这么一说,吓得胡姨娘也站了起来,低头不敢说什么。
“自今日起,玉泽可以自由出入府里,她要出去做什么事,谁也不得阻拦,不允许偷偷摸摸地跟踪她,更不允许私自议论,”苏老爷又转头对着胡姨娘说道,“佩荑,你现今管着这府里的大小事,若是我在外面听到有人议论大小姐的是非,我只拿你是问,听到了吗?”
“是!”胡姨娘立即唯唯诺诺地答应道,接着她又拉了一下身边的苏玉霖,苏玉霖咬着嘴唇看了苏玉泽一眼,最后也只得不情愿地说道:“知道了,爹。”
这一阵石明君带着苏玉泽把京城最繁华热闹的地方都去了个遍,虽然早有心理准备,然而苏玉泽对这些王孙公子们的玩乐方式仍是大为震惊。
有了这几个地方,再让海青帮她寻人就方便多了,楚长汐虽然出宫的行踪不定,然而他毕竟在山庄住了一阵,海青已经完全能够辨识出他来。
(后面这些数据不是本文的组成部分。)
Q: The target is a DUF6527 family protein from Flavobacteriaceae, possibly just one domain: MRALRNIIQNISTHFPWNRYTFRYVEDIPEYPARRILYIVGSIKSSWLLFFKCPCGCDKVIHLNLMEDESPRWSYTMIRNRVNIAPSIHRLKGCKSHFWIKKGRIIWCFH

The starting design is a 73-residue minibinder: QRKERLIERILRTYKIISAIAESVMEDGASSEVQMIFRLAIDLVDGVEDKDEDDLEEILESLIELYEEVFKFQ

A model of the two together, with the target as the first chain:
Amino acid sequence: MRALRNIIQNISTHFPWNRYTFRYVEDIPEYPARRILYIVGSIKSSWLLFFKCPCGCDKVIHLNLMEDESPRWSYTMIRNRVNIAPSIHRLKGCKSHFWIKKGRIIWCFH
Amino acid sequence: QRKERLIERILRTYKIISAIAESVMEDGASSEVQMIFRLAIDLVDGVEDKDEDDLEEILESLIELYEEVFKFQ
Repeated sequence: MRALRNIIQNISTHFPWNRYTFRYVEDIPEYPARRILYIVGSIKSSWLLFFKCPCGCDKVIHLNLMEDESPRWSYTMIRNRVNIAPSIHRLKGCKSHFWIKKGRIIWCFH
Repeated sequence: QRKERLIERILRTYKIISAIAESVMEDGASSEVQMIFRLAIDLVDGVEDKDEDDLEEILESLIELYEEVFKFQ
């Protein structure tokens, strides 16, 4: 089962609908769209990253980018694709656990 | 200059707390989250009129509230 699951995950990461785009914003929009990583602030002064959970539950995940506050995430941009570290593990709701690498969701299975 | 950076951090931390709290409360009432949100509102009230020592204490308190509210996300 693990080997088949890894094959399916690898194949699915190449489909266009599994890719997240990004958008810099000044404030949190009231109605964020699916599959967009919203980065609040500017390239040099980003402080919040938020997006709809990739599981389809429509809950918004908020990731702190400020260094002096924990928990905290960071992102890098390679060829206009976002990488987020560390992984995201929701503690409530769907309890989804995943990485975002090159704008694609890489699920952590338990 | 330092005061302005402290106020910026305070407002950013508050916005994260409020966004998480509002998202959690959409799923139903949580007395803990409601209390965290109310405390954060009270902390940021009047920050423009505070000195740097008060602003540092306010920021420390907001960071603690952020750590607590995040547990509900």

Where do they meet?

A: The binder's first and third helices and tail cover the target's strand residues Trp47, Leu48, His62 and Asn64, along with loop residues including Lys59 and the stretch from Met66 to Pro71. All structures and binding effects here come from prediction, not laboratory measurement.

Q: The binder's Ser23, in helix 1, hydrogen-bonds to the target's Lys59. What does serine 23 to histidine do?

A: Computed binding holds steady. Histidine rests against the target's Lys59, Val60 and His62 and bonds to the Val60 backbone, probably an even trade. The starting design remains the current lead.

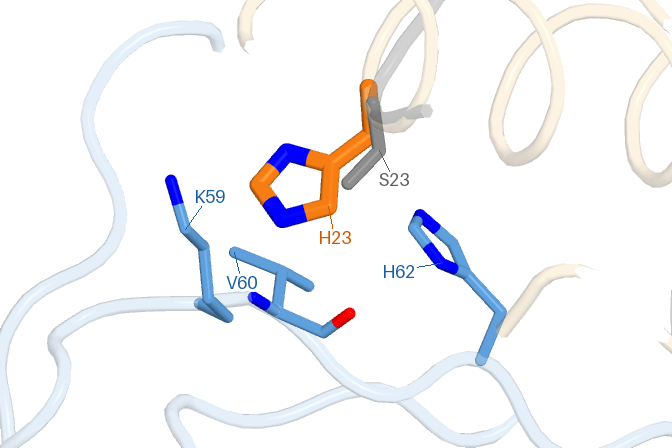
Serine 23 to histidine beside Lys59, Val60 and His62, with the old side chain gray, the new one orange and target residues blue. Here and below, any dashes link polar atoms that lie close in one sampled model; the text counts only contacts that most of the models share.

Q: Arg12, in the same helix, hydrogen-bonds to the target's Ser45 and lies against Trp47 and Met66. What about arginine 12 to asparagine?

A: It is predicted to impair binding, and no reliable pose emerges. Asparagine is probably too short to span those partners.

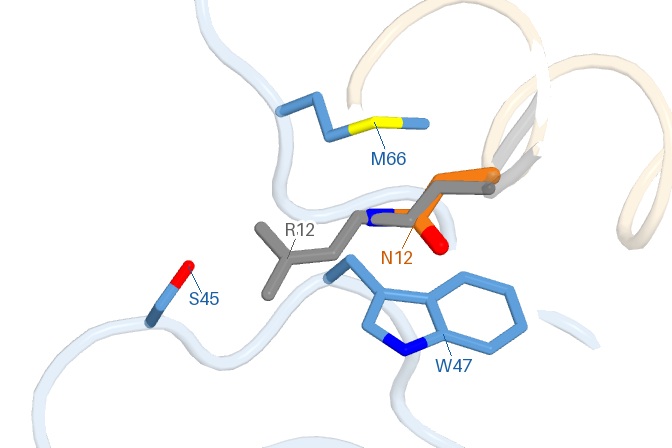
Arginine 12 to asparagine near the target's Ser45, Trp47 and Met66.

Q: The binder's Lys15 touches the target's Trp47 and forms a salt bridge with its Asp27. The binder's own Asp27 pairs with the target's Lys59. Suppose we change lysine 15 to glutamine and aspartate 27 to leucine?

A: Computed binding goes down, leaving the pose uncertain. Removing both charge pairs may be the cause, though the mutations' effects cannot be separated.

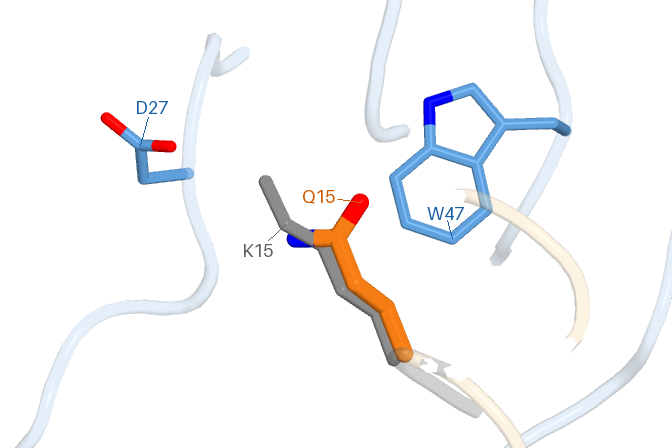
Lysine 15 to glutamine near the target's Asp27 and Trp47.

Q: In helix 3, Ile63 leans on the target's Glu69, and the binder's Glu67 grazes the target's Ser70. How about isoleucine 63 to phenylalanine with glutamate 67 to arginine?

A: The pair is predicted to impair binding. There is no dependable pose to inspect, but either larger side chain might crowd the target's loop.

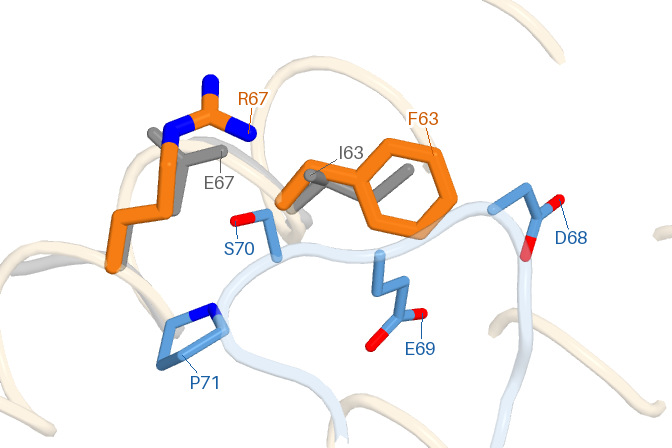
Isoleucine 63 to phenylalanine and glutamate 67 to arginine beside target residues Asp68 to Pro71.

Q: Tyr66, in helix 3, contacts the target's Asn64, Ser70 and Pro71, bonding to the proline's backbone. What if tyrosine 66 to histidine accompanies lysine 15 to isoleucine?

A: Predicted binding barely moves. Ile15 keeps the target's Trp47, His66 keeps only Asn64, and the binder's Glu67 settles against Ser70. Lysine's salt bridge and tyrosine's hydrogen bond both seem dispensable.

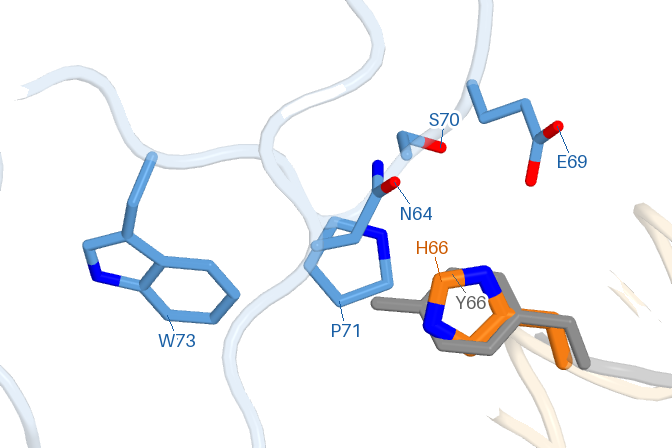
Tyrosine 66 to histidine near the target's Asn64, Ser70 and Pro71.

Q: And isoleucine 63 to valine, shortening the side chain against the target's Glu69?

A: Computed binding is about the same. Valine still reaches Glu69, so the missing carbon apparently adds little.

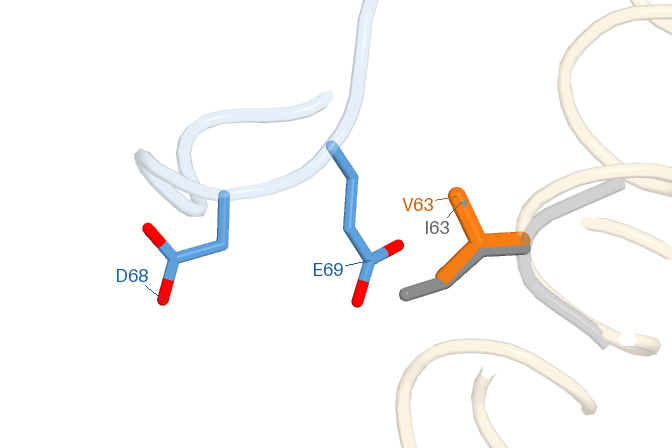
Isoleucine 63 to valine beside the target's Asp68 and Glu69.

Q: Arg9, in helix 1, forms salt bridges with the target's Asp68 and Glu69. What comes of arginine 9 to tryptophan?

而苏玉泽不用一直蹲守,只要接到海青的信号,就能很快地找到楚长汐了。
这件事情听起来简单,然而实现起来其实也有不小的难度,楚长汐走后,苏玉泽回到苏府也有两个月了,不知道是楚长汐没有出宫还是海青需要适应环境,她直到第三个月上才第一次接到楚长汐出现的消息。
当时苏玉泽正在海棠苑和苏夫人吃饭,接到海青的消息后她丢下碗就往外跑去
“泽儿,你干什么去?”苏夫人着急地问道。
“娘,我有重要的事,不用担心我,”苏玉泽回头吩咐道,“小秋,好好陪着我娘。”
小秋睁着大眼睛点了点头,转瞬之间,苏玉泽的身影就消失在海棠苑。
有了苏老爷的许可,苏玉泽出入府中就方便多了,但是为了掩人耳目,她还是扮成了男装出门。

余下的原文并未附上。